This week, in the latest installment of our series looking at monumental art, we’re immersing ourselves in the vibrant and joyful hues of Wassily Kandinsky’s masterpiece Composition No. 8, painted in 1923.
It is a reflection of the artist’s movement towards pure abstraction and is a perfect realisation of the increasingly influential idea of separating object from form, which had been developing from the start of the Twentieth Century.
The painting is large – approximately one and a half metres by two – and dominates the viewer’s gaze. But after the first striking moment of contact, we are drawn in by the intricate details of line and colour. Geometric shapes are spread in front of us on a quiet background of pale blue, yellow, and white. Unlike in the earlier compositions of this series, this background allows the shapes to become the focus of our gaze, whilst colours form relationships across the canvas, tying the red circular form on the left with the small square on the right.
The criss-crossing lines that meet across the canvas direct our gaze to the different moments of collision where the separate forms come together. The colours move from a soft haze of red and blue on the left of the canvas to the harsher whites and greys on the right. You can almost see the progress of the musical piece, which the work mirrors in its own way.
The recurrent semi-circles are also very noticeable, spanning their way across the canvas until they are met with a line that crosses them, signalling the start of a new movement.
Themes recur and vary, the painting adopting the structure of the rise and falls of a symphony. Looking at Composition No. 8, one cannot help but recall Walter Pater’s comment, “All art constantly aspires to the condition of music.” In this piece, Kandinsky moves beyond a centrally focused subject and achieves a unity of form, reflected in the recurring circular motif.
We are swept along by the movement, evoked through the forms and hues which seem to pulsate on the canvas, eliciting an almost physical response. We can almost hear the mixing of yellow with blue, of line with curve.
The strong impact of this technique is best understood when viewed in the context of Kandinsky’s approach to the painting. It is now widely presumed that the artist experienced synaesthesia, a neurological condition which allows the experiencing of multiple senses simultaneously. When painting Composition No. 8, it is important to consider that he may well have literally been seeing sound. On top of this, he was heavily influenced by the colour theories of Rudolf Steiner, as well as by the new musical theories of Arnold Schoenberg.

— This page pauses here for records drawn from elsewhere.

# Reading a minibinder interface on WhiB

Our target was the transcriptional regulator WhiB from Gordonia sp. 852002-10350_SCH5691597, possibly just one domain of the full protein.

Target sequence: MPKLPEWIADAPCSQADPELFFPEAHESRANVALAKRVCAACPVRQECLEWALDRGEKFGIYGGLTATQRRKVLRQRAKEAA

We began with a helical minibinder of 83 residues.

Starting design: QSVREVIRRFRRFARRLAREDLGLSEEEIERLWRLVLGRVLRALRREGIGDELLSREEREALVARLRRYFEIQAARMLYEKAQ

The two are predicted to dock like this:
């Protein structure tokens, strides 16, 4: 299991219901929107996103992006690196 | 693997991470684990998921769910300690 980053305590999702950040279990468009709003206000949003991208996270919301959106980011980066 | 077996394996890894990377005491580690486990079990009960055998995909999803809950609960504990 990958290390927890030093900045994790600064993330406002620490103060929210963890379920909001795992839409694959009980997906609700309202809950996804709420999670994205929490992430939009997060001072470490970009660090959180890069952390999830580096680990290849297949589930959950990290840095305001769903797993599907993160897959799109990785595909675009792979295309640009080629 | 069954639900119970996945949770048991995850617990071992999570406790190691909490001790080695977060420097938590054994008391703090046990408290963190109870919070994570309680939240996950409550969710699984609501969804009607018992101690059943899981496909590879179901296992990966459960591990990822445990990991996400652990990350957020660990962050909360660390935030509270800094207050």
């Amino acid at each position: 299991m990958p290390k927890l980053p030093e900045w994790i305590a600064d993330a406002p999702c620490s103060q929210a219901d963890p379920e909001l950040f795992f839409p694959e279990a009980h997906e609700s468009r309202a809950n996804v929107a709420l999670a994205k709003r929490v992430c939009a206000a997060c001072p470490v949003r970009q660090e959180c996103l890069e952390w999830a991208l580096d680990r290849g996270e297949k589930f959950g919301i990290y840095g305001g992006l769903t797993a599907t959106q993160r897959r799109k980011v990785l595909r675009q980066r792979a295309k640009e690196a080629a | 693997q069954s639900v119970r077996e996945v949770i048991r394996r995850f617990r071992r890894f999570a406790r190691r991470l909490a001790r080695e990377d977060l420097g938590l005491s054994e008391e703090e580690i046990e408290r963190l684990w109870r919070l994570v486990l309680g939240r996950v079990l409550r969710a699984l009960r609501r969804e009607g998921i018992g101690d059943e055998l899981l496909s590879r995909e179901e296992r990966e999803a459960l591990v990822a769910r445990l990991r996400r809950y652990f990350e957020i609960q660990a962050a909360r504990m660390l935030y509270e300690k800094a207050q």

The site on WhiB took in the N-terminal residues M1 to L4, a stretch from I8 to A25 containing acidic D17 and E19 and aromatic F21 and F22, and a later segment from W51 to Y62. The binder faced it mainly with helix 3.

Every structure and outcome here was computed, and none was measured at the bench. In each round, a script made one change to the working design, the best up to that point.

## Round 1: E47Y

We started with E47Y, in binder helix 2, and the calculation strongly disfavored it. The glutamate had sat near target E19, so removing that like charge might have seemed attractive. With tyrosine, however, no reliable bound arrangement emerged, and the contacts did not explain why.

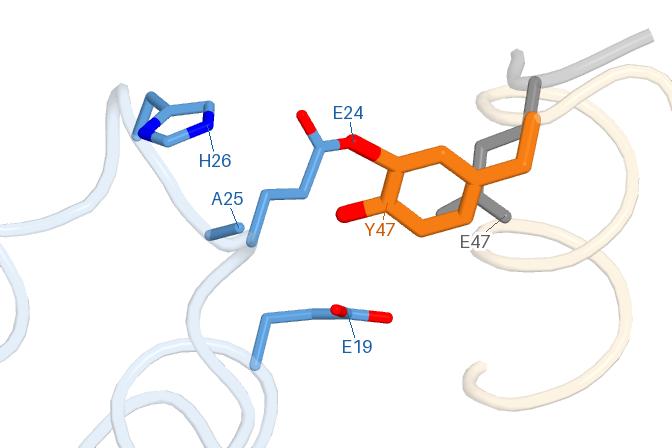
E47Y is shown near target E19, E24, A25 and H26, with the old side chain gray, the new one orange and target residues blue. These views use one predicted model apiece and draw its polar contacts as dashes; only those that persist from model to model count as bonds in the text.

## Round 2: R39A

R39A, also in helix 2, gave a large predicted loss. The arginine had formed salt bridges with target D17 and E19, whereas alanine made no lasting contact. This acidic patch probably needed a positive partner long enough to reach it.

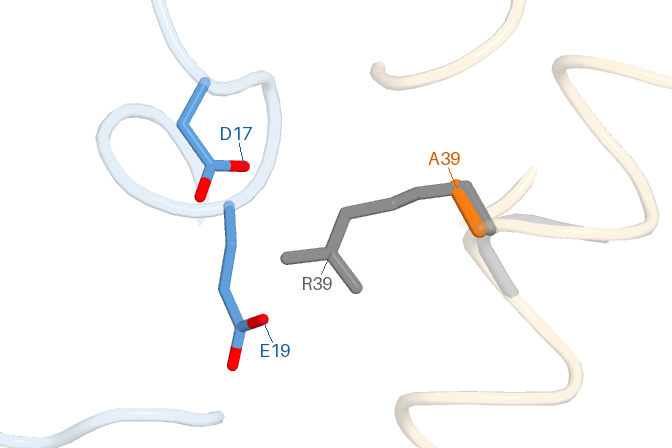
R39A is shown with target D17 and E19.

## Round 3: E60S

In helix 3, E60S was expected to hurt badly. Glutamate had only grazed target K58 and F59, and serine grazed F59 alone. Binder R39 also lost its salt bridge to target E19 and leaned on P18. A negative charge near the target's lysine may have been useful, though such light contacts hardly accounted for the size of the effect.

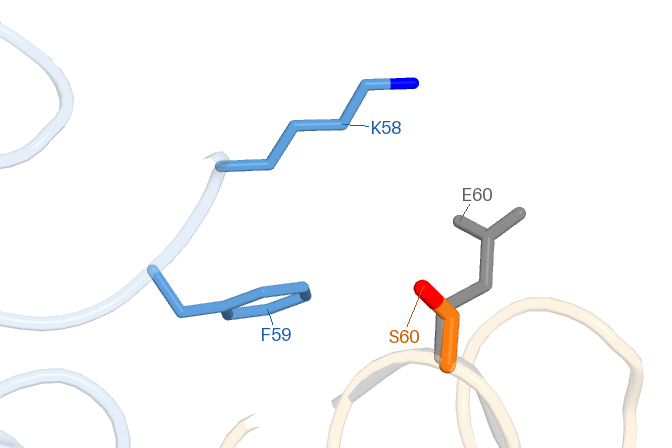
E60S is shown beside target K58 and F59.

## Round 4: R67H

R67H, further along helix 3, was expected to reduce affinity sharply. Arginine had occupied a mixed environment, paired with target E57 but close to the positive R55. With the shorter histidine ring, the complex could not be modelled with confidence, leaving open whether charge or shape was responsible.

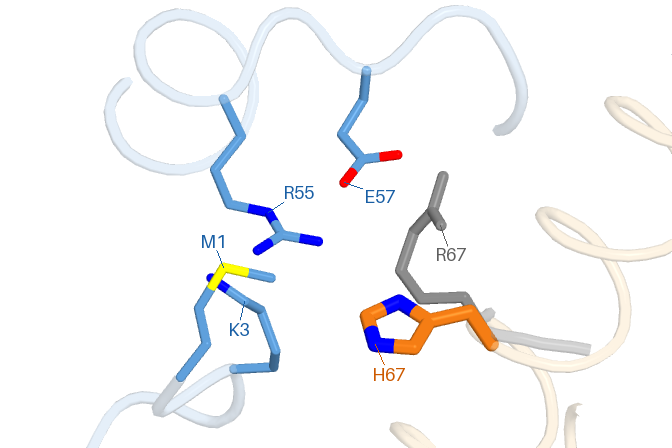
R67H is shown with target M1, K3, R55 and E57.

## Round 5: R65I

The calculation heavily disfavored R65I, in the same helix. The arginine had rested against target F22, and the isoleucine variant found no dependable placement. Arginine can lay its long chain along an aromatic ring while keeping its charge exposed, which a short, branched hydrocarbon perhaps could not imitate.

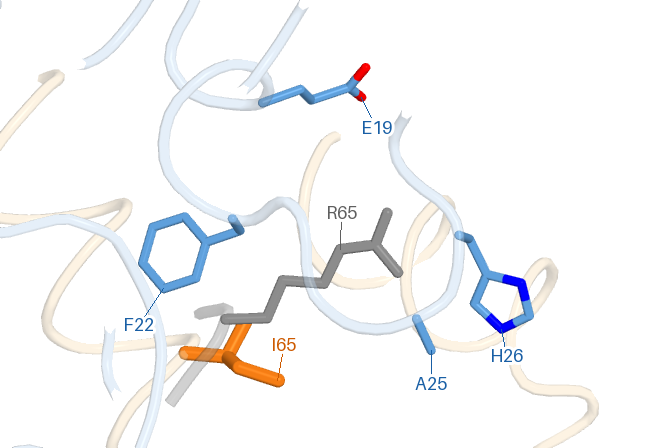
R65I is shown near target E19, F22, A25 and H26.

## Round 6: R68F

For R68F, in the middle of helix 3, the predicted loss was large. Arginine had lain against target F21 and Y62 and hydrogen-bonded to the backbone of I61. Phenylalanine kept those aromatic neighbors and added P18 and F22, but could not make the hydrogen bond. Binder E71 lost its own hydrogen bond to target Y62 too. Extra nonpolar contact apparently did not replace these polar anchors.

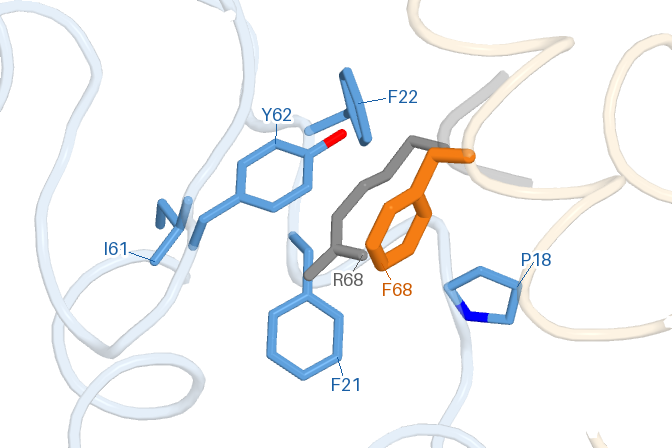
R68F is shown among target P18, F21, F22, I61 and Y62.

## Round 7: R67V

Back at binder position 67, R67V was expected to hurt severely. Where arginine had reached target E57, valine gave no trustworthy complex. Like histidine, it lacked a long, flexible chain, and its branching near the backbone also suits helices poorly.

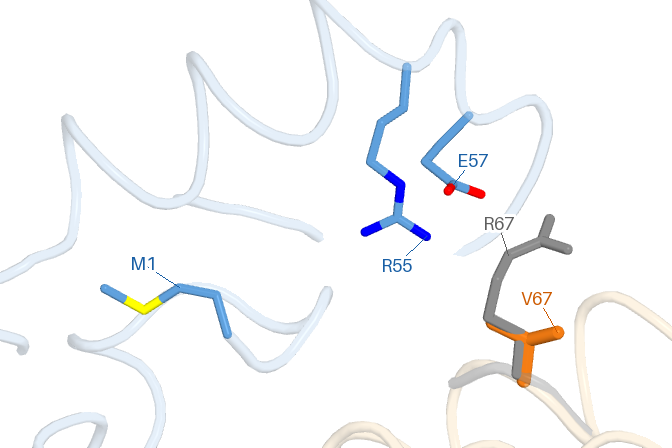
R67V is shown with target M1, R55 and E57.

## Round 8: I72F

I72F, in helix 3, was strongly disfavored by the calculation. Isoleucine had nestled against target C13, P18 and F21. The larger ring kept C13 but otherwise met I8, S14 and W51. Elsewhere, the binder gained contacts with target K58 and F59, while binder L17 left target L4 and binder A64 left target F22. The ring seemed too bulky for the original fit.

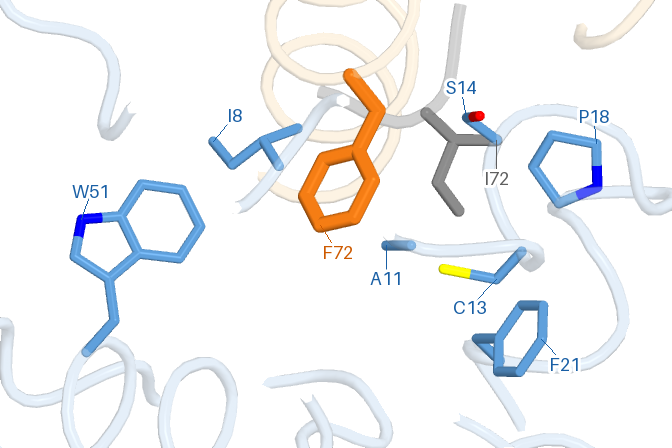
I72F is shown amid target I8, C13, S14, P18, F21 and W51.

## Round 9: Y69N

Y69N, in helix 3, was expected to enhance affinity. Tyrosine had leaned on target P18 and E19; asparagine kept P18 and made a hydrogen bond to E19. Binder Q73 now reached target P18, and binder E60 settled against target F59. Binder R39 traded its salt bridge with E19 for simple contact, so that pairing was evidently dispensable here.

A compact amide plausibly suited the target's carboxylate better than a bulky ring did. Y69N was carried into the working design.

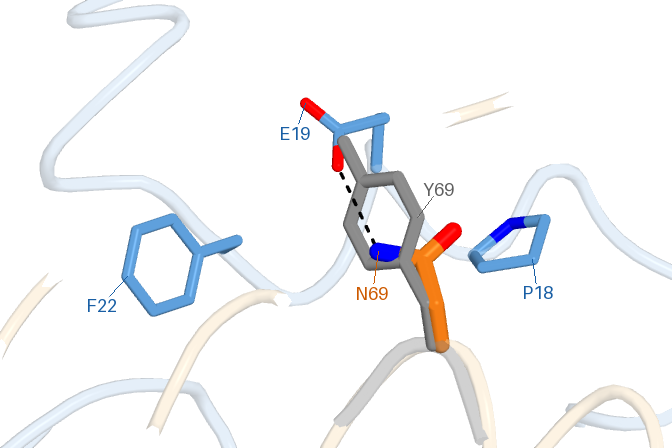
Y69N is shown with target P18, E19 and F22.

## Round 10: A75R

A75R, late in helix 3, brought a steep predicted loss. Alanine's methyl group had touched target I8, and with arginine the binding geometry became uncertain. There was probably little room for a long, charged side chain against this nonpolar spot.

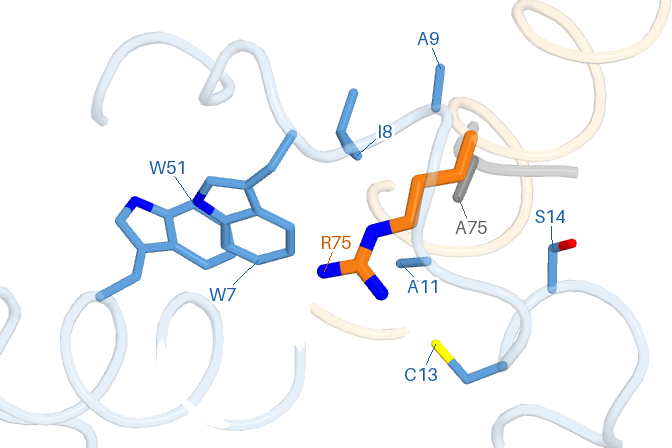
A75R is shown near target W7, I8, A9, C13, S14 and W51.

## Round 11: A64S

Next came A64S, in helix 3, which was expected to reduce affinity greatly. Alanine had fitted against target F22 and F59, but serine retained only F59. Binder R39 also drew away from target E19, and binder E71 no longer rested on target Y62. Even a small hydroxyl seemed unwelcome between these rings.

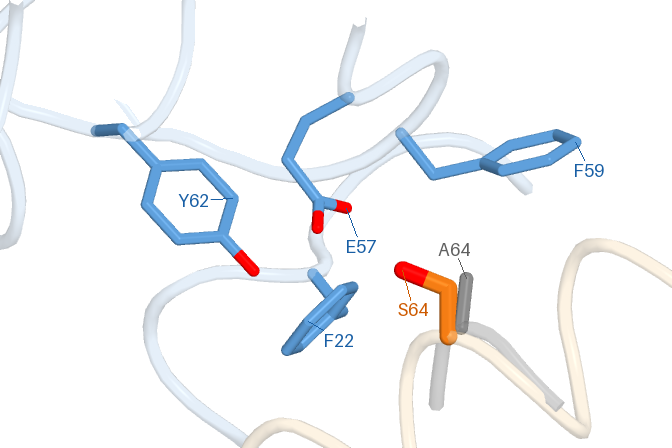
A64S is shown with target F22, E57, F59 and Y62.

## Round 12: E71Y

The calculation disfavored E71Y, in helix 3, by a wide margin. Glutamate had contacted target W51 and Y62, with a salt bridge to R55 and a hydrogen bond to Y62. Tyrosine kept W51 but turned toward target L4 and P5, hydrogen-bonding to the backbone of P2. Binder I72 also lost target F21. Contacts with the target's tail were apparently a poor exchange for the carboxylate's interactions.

In Composition No. 8, one can see Kandinsky moving away from his work with the Blue Rider group, with whom he had previously been involved with in Germany, and towards the abstract expressionism for which he is now most widely recognised.
In this piece, and the series which surrounds it, he developed his focus on painting as a form through which to evoke the feeling of subject over direct representation of the subject itself. It is a highly evocative piece, and works on both a monumental and detailed scale, repeatedly drawing viewers in anew.